Work to be completed ->
From the line with "LC F32→Y near" to the final line of the records, reproduce every line exactly and only those lines.

** Opening Source data block **

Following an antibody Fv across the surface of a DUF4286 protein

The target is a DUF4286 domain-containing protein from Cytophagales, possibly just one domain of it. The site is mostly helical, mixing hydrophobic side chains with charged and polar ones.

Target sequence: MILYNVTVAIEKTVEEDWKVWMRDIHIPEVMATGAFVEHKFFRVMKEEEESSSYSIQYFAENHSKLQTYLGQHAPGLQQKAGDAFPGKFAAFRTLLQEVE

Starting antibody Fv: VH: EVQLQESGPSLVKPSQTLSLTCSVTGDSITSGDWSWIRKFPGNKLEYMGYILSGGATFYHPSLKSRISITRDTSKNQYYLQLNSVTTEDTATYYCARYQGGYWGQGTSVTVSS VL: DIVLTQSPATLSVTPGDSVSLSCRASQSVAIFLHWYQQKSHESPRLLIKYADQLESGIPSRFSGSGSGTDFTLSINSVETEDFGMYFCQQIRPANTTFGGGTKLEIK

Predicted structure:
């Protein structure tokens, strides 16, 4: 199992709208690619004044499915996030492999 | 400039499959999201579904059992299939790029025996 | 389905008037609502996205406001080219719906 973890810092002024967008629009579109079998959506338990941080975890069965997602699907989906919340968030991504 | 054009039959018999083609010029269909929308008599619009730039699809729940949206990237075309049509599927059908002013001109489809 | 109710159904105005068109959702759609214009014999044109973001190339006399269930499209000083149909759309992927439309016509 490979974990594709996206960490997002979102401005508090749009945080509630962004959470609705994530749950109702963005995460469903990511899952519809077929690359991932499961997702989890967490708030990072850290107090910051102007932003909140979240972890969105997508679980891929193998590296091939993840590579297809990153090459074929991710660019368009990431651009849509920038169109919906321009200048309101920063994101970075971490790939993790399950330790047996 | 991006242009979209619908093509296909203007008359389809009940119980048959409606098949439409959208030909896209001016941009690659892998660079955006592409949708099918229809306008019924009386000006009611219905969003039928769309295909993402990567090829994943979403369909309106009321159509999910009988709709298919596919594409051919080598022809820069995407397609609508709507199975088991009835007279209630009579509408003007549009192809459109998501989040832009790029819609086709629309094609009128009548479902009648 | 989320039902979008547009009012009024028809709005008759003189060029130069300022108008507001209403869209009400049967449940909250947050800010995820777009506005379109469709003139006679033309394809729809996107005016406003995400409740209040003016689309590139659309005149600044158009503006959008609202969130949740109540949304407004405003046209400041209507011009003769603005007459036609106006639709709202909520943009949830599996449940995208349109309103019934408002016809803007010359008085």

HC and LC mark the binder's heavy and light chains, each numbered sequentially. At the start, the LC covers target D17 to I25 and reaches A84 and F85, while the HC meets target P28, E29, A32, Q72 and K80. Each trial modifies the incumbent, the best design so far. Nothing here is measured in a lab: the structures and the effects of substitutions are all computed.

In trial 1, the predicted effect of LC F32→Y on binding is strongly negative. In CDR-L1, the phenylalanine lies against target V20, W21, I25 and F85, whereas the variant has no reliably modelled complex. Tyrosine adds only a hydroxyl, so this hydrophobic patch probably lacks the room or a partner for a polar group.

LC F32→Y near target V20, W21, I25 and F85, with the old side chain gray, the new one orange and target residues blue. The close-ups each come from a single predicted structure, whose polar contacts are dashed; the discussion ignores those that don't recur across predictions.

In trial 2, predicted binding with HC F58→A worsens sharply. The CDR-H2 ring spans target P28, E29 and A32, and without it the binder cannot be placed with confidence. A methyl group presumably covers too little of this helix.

** Closing Source data block **

Final answer ->
LC F32→Y near target V20, W21, I25 and F85, with the old side chain gray, the new one orange and target residues blue. The close-ups each come from a single predicted structure, whose polar contacts are dashed; the discussion ignores those that don't recur across predictions.

In trial 2, predicted binding with HC F58→A worsens sharply. The CDR-H2 ring spans target P28, E29 and A32, and without it the binder cannot be placed with confidence. A methyl group presumably covers too little of this helix.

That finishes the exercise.